An early transactional scene ends with Max hilariously explaining that sugaring allows him to help women.
“Most of my friends that sugared used sites like Seeking Arrangements and that was definitely something you’d see,” says the director. “There were even a few young guys who didn’t have tons of money and who genuinely seemed to think that they were doing something good, that it was an honourable endeavour, like charity, or mentorship, or something? And sometimes it was a bit like that, but most of the time it was not.”
Millennial angst, kvetching, and a nerve-racking setup add up to a masterclass in Jewish comic screenwriting. “The next great ‘Jewish movie’ was just made by a 24-year-old female director,” ran a Times of Israel headline last April. “The most claustrophobic film event of the year,” opined the Chicago Reader.

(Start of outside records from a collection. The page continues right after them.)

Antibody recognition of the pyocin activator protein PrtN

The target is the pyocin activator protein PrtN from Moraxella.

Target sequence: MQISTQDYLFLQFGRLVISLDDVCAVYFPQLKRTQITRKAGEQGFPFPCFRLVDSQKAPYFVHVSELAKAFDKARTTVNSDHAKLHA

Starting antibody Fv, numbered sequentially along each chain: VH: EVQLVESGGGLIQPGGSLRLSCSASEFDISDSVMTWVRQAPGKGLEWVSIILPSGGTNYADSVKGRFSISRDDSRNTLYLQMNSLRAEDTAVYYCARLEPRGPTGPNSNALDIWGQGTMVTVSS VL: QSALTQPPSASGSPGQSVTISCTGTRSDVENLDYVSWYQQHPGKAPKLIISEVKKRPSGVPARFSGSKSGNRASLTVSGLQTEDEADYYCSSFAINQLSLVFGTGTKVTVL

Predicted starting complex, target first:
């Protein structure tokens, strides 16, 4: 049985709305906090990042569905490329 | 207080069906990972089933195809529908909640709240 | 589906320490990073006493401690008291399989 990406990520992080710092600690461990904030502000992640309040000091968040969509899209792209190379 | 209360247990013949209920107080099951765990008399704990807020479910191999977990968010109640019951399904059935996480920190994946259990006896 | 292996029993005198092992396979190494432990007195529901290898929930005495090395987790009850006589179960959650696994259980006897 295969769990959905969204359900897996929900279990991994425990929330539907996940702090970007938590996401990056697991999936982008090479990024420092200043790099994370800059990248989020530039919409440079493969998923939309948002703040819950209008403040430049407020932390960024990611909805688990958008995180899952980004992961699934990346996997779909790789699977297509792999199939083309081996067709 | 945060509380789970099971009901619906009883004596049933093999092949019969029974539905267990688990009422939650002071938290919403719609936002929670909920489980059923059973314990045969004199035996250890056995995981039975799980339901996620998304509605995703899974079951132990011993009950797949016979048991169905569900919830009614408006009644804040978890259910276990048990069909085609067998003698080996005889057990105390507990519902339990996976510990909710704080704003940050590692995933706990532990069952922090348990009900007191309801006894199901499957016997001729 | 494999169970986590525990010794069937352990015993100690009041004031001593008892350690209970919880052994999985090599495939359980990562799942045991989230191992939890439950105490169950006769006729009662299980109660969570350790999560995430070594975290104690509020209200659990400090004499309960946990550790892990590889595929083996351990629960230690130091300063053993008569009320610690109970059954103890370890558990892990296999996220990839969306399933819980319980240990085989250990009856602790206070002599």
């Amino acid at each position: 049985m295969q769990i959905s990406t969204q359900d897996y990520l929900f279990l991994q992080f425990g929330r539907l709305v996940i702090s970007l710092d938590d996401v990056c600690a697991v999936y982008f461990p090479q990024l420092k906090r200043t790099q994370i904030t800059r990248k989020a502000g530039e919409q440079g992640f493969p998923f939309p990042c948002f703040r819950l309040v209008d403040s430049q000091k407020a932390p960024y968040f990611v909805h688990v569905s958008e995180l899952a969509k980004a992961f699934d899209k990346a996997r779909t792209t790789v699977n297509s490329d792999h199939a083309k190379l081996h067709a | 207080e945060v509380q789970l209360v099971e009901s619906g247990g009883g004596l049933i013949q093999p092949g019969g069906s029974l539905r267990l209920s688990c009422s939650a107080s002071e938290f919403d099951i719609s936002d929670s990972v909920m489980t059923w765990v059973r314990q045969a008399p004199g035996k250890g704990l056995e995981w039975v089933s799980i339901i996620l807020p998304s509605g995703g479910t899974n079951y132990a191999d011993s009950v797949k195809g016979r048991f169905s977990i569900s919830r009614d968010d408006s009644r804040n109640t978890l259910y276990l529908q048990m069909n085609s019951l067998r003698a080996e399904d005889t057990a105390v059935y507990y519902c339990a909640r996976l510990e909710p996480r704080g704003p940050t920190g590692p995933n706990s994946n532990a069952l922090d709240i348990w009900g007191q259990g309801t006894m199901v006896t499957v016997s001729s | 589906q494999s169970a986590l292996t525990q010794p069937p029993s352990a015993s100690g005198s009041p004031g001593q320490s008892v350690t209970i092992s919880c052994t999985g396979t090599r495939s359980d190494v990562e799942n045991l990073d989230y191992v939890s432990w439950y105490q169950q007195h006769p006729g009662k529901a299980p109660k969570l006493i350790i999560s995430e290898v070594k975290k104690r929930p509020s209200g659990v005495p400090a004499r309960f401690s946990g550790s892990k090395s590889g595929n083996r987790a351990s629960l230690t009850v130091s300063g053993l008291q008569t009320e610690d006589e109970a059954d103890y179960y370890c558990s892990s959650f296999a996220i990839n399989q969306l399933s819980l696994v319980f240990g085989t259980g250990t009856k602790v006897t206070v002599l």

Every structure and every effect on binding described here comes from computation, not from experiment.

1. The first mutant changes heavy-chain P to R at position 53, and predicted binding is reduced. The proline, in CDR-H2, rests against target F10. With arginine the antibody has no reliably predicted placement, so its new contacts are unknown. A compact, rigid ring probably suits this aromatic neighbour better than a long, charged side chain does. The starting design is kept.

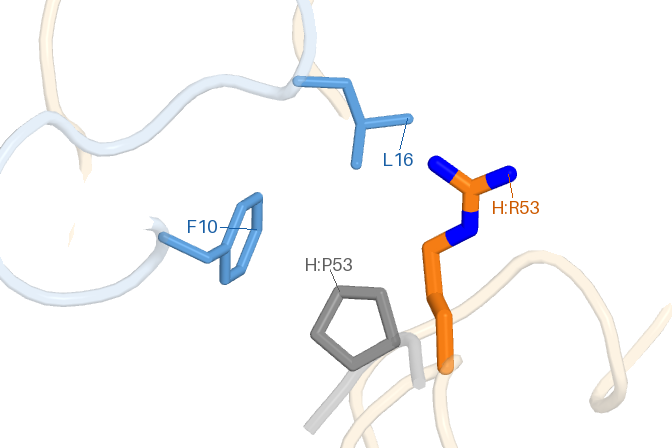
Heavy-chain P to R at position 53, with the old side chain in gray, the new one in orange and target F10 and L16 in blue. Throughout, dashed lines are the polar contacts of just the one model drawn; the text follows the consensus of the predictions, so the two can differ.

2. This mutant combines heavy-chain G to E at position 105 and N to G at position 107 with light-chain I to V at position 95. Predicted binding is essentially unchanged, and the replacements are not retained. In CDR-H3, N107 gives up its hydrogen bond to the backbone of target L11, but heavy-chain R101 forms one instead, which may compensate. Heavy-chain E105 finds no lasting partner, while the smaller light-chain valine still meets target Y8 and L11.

The confined setting was, however, a practicality as well as an aesthetic triumph.
Working on a small budget with two producer friends from NYU and Mickey and the Bear’s Lizzie Shapiro, Shiva Baby depended on local casting to save on hotels and trailers. A Lego version of the set was used for blocking. DOP Maria Rusche worked out every shot in advance. Even the food required special handling, or rather non-handling. An elaborate Jewish spread of lox, bagels, and rugelach was not actually consumed, despite the menu’s centrality to the narrative.
“Most of the food went bad,” says Seligman. “No one could touch it. It was out for days and they would still have to put it back in the fridge at the end of every day. Obviously it was not very edible. And the lox was one of the most expensive parts of the budget. There was spoilage, And it was sad but that’s the stress and fun of filmmaking on a budget.”